Indochine is a testament to the hubris and delusions of first French imperialism and then American trauma to follow .The sense of time and place  unfolds in 1930 French Indochina (Vietnam). from the years of French colonial rule to the stirring of a revolution by zealous and determined young Communist idealists,..  

Indochine concludes in 1954 when the French are on the cusp of being forced out by Communist forces after a century of colonization. Seen through the eyes of a rubber plantation owner, Eliane (the ethereal Catherine Deneuve, nominated for an Academy Award for her performance), Indochine is an allegory for the corrupt and depraved. The often opium-smoking French are seen clinging to their delusional belief that they could sustain their dominion over the  impoverished, virtually enslaved Vietnamese.

The narrative is a family drama between Eliane and the orphaned five-year old Vietnamese girl,  Camille (newcomer Linh Dan Pham). who is adopted by Eliane . Indochine has another narrative as well: a love story between a French navy officer, Jean-Baptiste,  and both Eliane and Camille. 

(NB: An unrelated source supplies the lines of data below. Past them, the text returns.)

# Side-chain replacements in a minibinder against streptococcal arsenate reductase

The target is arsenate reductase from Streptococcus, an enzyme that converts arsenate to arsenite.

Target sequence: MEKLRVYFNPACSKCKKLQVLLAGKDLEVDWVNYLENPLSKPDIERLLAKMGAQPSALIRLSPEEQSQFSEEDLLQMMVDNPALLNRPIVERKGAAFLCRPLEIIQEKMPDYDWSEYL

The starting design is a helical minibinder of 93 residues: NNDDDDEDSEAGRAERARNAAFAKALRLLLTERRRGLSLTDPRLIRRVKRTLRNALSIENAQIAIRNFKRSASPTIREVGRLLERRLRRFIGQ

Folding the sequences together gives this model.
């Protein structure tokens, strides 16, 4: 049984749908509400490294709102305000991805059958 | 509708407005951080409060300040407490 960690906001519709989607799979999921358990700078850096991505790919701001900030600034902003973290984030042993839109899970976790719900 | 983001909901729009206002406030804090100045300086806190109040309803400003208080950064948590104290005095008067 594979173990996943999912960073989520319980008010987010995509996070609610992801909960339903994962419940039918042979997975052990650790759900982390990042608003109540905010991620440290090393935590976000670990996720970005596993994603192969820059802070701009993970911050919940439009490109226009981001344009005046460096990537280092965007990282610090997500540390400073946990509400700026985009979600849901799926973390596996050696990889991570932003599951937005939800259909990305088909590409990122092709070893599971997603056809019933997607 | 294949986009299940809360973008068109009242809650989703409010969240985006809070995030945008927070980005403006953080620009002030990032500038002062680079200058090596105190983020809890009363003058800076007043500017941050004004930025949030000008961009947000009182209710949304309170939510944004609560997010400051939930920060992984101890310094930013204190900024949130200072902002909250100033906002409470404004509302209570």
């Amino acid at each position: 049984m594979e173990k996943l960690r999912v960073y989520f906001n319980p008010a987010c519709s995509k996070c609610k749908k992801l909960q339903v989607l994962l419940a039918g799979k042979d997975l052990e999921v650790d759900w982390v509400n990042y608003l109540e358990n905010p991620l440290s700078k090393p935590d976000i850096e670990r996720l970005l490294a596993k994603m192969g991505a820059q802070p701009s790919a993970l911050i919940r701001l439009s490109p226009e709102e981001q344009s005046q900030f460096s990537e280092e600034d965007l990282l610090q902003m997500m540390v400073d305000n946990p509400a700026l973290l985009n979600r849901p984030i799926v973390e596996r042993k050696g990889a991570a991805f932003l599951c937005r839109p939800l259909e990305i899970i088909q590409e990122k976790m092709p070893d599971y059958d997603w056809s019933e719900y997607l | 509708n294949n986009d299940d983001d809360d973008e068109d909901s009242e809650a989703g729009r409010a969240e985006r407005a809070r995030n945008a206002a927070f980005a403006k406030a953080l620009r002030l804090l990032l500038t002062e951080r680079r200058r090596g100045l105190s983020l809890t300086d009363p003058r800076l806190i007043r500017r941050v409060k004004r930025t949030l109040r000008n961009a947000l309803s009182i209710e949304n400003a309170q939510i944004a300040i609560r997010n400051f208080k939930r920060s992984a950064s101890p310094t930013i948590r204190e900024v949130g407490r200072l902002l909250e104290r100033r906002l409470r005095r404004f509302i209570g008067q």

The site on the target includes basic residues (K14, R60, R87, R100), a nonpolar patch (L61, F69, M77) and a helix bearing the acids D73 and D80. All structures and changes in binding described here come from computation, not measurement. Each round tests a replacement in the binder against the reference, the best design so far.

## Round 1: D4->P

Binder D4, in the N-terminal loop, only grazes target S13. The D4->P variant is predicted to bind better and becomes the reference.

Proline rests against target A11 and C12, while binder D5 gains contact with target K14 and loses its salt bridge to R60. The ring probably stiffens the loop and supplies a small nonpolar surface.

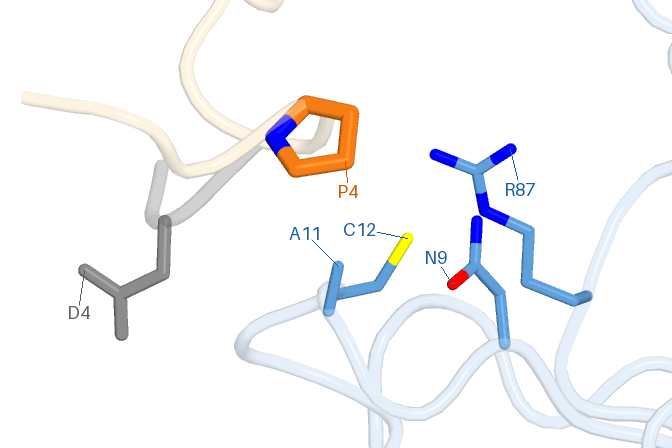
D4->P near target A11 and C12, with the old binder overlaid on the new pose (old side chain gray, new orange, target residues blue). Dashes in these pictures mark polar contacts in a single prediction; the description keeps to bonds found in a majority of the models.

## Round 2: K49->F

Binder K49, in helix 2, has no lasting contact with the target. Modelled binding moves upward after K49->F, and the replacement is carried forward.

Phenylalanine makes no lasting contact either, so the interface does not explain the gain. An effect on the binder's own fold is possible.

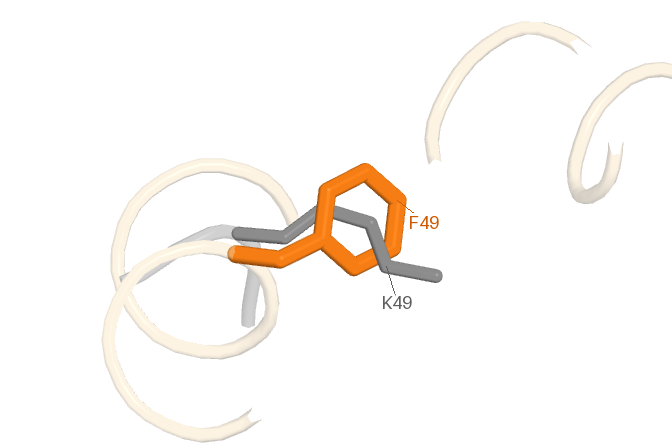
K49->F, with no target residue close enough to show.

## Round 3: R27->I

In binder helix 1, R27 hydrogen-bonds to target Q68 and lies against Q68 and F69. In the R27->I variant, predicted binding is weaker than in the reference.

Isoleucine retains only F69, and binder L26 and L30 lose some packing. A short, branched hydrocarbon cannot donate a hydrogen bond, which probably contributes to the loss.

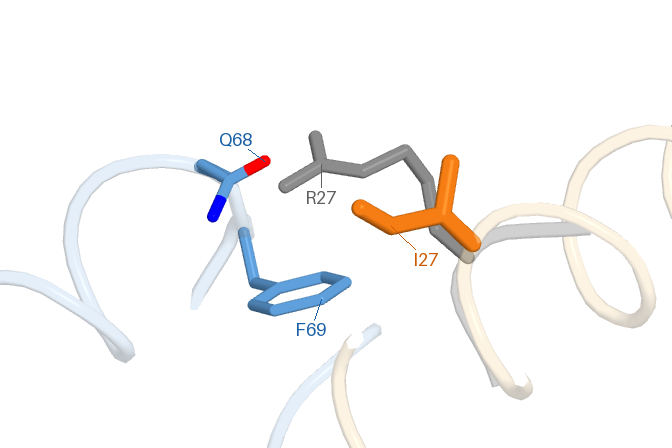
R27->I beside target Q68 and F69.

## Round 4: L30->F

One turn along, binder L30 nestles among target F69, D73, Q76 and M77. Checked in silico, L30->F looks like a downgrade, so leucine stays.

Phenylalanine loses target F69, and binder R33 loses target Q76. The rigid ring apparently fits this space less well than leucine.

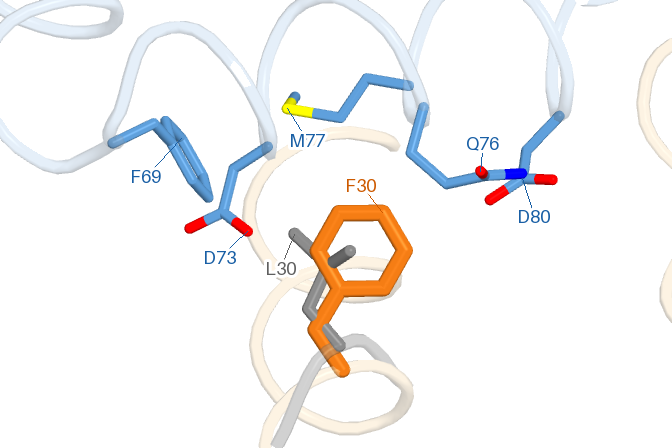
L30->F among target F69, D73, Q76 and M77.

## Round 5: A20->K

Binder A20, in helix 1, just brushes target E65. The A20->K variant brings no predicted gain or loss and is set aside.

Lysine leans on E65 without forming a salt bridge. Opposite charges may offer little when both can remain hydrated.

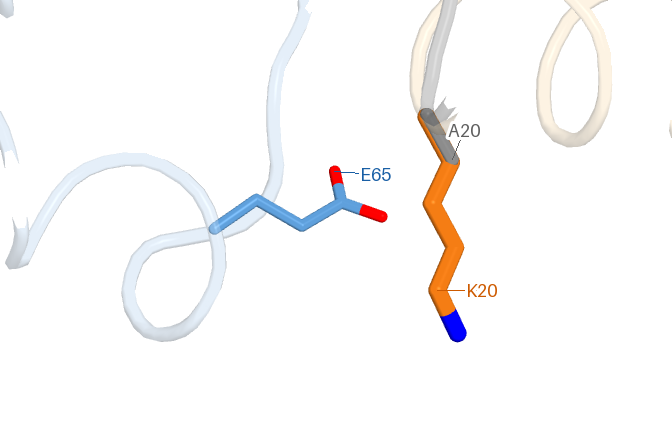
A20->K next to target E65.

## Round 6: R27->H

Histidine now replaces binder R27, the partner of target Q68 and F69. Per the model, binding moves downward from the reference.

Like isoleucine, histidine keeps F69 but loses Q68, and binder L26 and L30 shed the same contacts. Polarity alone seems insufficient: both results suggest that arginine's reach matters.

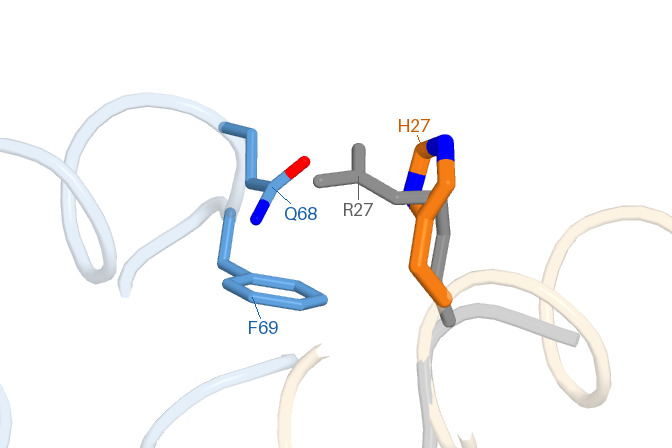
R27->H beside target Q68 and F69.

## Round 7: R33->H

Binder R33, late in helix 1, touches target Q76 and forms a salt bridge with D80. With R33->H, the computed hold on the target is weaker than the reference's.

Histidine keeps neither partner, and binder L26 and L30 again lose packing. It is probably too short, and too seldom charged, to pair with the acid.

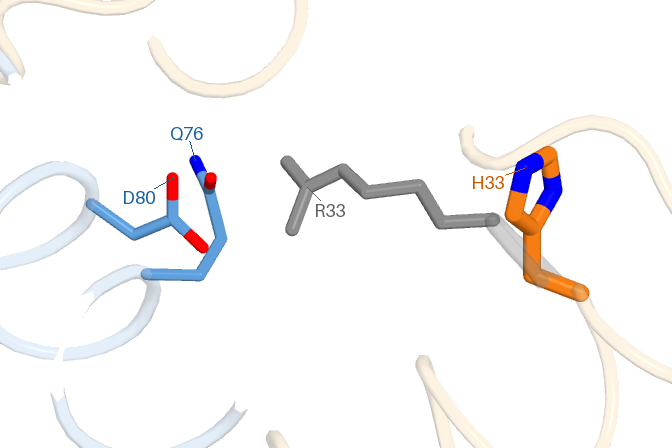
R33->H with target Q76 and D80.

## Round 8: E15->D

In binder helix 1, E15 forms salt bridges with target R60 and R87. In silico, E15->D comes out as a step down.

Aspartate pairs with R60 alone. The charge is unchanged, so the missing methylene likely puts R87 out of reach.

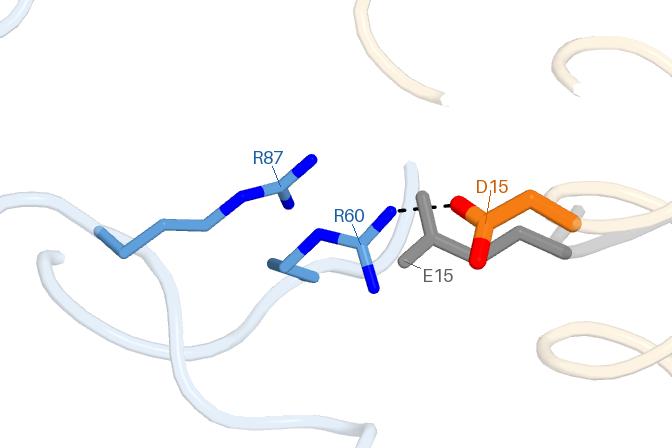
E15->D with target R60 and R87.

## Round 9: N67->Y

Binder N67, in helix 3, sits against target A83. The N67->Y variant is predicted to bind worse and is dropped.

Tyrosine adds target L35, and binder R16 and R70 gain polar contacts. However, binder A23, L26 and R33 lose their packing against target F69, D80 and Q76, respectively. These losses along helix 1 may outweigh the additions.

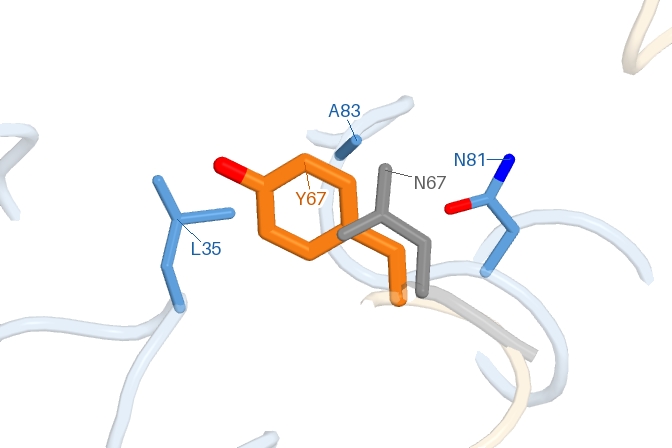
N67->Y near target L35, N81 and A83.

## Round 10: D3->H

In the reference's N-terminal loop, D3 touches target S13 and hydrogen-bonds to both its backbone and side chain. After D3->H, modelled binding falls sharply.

As the struggle against French imperialism grips Vietnam, Jean-Baptiste and Camille have to choose sides.   As the focus shifts to the love story between Camille and Jean-Baptiste, and the awakening of the sheltered privileged Camille to the plight of most Vietnamese Indochine‘s pace deepens and quickens.

The anticolonial revolt plays out in some expected patterns, with the decadence of the dying days of a fading colonial regime.   Old paternalistic, often brutal customs have outlasted their lords and yet the patriarchs (and matriarchs, in this case) adhere tenaciously to property and servants  with a certain stubborn and oblivious pride. They are yesterday’s story, but arenot ready to realize or admit it. 

Indochine is ambitious, gorgeously photographed but also  too slow, too long, and too languishly structured  in the first half of the story. It is not altogether a successful film because of this.   Yet it is still worth seeing, perhaps mostly for implying that the French still do not quite understand what happened to them in Vietnam, and they’re not alone.